Po pierwszych doniesieniach o sukcesie prowadzonych w Szwajcarii rozmów pokojowych (tzw. Genewa II), jakim było uzgodnienie utworzenia korytarza umożliwiającego ewakuację kobiet i dzieci z oblężonego miasta Homs, pojawiają się sygnały stagnacji w negocjacjach.
Jak można się było spodziewać, problemy wywołało przejście do kolejnego rozdziału rozmów, czyli do „transferu władzy" w Syrii.

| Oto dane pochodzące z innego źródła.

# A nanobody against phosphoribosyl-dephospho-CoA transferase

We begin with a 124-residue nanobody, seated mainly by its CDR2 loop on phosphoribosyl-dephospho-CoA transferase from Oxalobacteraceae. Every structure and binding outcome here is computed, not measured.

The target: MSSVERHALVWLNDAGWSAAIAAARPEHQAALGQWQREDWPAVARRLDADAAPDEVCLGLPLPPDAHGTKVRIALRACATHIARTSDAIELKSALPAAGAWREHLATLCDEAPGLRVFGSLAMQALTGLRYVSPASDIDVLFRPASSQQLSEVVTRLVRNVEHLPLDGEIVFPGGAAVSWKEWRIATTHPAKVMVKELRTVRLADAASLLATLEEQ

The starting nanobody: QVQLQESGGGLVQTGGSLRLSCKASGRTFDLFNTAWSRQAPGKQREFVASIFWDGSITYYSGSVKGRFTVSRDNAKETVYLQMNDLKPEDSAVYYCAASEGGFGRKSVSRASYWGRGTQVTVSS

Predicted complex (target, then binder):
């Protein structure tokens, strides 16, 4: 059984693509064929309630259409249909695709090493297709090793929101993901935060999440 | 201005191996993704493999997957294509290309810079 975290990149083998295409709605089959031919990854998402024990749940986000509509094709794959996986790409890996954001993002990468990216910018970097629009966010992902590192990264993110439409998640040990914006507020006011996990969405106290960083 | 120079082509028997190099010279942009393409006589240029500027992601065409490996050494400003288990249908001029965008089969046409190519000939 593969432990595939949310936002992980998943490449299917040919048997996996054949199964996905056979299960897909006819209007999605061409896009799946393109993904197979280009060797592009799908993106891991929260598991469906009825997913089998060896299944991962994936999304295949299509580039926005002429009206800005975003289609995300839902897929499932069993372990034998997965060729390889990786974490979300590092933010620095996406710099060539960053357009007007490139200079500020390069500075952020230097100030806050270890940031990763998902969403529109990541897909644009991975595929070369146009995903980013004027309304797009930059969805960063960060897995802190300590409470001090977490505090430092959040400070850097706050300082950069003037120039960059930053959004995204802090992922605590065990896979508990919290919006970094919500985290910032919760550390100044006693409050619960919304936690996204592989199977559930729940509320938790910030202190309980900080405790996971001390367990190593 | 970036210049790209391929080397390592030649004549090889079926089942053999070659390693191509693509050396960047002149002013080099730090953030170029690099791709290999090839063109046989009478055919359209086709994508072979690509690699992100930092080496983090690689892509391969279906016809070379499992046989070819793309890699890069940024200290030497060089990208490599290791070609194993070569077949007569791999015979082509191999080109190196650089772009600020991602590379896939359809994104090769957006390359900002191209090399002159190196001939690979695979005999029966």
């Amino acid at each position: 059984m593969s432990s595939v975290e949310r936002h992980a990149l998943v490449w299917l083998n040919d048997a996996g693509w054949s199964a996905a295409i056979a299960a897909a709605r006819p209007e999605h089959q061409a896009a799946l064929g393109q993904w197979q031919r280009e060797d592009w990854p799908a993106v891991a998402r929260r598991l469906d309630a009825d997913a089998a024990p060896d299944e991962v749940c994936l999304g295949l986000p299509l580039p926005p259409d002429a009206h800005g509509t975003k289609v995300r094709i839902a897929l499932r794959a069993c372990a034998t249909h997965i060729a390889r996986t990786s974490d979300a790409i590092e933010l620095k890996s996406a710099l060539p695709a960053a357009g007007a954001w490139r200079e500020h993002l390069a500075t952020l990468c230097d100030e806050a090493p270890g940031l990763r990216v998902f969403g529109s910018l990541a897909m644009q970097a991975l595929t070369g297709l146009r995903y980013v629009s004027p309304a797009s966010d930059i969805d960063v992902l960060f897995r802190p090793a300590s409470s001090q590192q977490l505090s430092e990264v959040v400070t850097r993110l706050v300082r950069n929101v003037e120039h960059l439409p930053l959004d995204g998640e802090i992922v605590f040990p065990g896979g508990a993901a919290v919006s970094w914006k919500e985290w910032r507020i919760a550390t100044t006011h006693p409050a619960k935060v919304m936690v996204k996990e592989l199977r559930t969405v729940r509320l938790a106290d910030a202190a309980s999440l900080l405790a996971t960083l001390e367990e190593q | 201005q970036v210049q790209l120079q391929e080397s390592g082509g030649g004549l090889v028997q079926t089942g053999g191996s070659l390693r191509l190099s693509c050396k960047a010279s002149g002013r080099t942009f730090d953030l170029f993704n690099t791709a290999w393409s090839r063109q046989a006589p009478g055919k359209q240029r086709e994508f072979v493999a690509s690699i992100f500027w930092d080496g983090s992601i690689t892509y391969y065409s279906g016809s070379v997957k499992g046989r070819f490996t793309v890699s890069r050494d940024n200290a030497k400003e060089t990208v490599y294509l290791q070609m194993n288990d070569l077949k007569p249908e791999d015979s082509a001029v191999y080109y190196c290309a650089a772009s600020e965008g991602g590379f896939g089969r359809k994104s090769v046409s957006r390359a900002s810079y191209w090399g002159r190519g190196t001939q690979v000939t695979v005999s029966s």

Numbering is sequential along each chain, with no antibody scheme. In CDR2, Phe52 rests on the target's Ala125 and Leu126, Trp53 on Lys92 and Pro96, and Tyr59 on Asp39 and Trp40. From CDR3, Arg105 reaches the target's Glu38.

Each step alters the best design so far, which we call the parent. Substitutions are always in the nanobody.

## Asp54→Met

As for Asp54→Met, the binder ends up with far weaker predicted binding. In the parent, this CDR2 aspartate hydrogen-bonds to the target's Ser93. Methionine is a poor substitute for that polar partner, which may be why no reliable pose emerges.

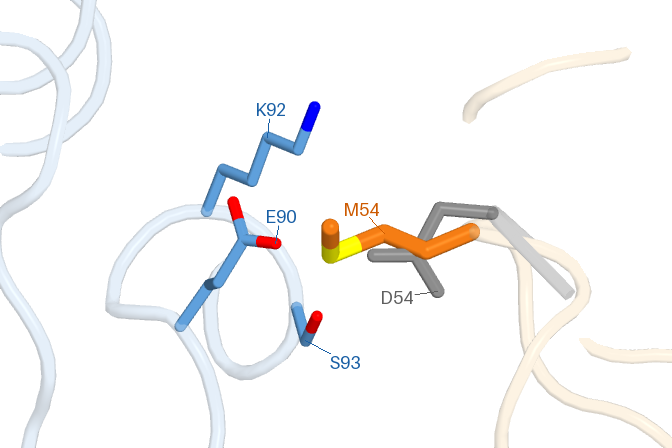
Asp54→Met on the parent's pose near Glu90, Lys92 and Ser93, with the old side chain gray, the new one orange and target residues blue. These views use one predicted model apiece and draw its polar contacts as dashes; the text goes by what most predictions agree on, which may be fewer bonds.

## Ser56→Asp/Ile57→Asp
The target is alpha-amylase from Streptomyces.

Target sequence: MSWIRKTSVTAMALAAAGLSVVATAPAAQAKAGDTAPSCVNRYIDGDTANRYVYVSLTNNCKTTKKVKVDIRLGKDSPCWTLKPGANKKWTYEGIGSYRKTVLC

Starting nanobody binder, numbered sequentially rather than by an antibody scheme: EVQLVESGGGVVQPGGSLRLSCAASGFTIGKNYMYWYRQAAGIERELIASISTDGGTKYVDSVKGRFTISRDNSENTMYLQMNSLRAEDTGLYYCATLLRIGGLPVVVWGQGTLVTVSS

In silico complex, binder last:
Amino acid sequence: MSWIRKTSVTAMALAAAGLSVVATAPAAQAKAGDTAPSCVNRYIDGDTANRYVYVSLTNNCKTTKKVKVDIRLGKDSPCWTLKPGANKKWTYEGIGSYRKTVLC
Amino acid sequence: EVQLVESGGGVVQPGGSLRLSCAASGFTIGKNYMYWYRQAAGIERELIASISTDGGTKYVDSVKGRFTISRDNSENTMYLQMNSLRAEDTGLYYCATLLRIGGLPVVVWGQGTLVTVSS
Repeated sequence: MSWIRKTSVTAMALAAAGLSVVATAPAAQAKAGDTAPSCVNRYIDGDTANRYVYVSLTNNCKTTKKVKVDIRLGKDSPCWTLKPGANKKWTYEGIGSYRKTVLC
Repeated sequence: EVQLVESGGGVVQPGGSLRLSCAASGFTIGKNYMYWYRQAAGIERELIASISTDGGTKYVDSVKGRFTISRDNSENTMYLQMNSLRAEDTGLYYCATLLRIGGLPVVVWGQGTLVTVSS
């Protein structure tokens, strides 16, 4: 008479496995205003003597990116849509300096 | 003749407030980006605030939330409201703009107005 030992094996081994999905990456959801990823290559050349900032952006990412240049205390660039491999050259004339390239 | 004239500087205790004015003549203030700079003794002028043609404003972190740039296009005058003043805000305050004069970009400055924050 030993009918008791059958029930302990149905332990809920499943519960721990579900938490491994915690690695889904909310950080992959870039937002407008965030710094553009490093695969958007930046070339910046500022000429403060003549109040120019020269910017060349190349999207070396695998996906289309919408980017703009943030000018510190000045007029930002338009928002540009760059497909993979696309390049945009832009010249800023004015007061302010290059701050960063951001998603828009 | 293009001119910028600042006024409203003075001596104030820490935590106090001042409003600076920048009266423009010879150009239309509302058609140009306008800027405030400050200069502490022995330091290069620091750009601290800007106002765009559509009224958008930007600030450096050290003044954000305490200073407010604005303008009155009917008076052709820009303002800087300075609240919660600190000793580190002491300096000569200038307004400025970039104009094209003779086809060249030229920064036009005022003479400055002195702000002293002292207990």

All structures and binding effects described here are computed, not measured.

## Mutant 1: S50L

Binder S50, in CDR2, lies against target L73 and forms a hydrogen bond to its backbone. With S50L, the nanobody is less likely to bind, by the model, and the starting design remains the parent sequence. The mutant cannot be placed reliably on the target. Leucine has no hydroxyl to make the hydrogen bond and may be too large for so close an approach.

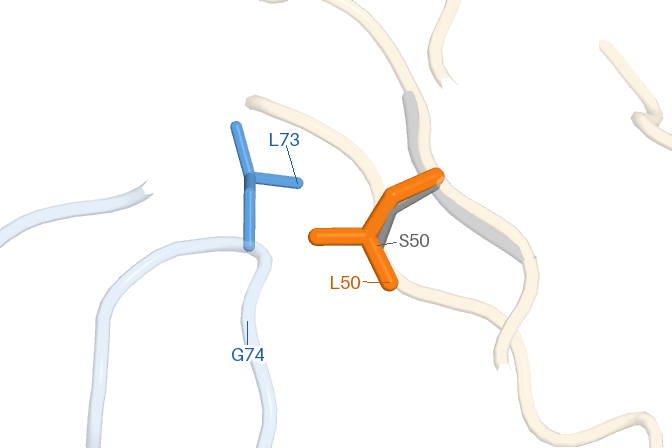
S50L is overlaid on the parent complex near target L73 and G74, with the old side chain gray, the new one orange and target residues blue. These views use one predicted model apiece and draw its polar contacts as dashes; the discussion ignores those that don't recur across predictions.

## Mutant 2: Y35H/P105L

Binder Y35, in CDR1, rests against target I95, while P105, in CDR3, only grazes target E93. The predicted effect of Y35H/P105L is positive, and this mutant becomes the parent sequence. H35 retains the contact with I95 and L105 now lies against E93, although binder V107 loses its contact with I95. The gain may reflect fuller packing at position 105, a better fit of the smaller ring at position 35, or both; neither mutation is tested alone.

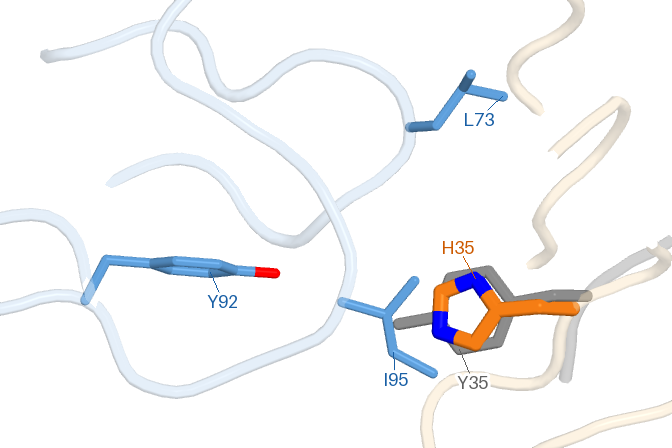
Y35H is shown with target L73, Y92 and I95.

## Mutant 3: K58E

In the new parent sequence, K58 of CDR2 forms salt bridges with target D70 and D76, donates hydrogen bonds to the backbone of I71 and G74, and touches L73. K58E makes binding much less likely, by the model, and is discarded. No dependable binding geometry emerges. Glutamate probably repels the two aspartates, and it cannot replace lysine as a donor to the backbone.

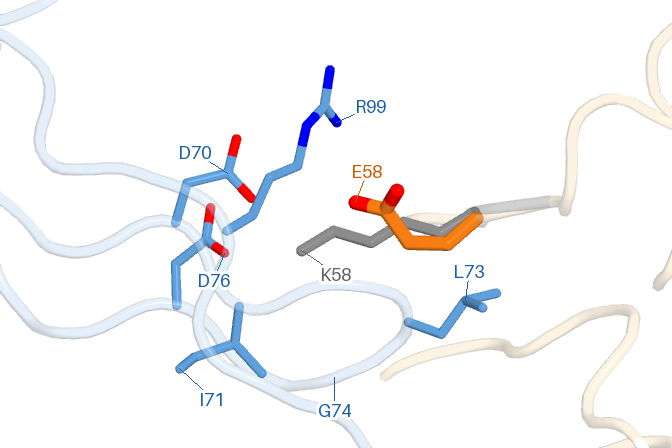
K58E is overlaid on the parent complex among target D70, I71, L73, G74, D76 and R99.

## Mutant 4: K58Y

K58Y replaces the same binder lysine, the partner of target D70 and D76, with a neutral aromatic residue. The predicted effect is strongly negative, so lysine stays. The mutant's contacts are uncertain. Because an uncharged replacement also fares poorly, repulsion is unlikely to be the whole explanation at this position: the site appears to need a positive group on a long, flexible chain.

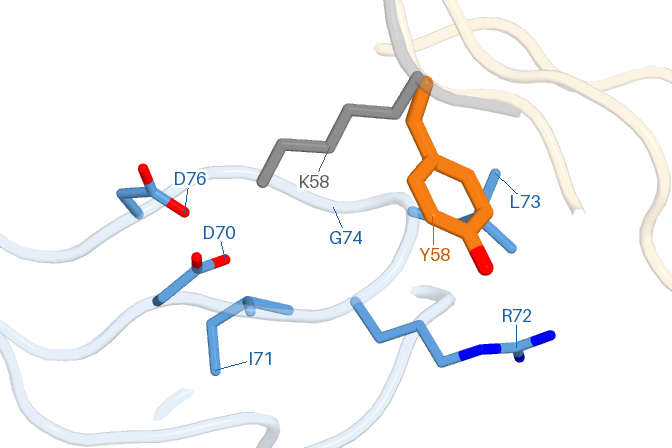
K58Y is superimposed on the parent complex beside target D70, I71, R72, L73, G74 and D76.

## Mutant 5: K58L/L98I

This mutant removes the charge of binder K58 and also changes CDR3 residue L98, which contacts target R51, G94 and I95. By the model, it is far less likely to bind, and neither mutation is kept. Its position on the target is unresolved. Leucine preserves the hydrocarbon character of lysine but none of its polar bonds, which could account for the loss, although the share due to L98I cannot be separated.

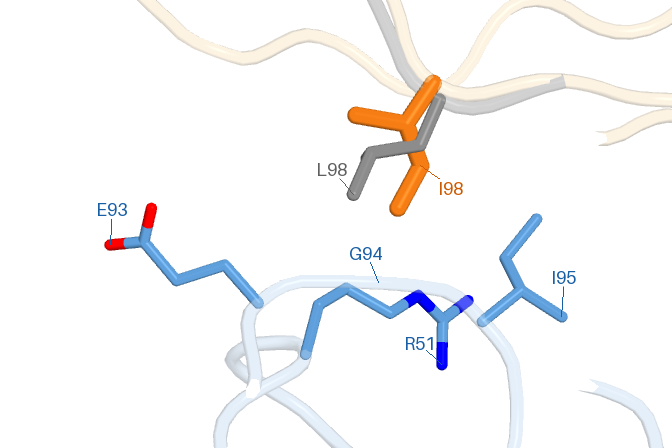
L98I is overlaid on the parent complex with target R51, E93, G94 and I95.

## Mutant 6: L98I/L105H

Przed planowaną na poniedziałek, rundą rozmów strona rządowa przedstawiła „deklarację zasad", których zamierza się trzymać podczas negocjacji. Zamiast pertraktować „przekazanie władzy" – jak to ujęto w deklaracji końcowej rozmów Genewa I z czerwca ubiegłego roku – przedstawiciele Damaszku koncentrują się na „zwalczaniu terroryzmu".
Terminem „terroryści" prezydent Baszar Asad i jego ludzie określają wszystkich uczestników antyrządowego powstania.
Główny negocjator strony opozycyjnej Hadi al-Bahra uznał, że deklaracja władz z Damaszku w ogóle nie mieści się w ramach ustalonych dla negocjacji. Tymczasem syryjski wiceminister spraw zagranicznych Fajsal Mekdad zażądał oddzielnego spotkania z negocjatorami ONZ. Stwierdził przy tym, że „jesteśmy tutaj, by dyskutować o terroryzmie, a nie o przekazywaniu władzy".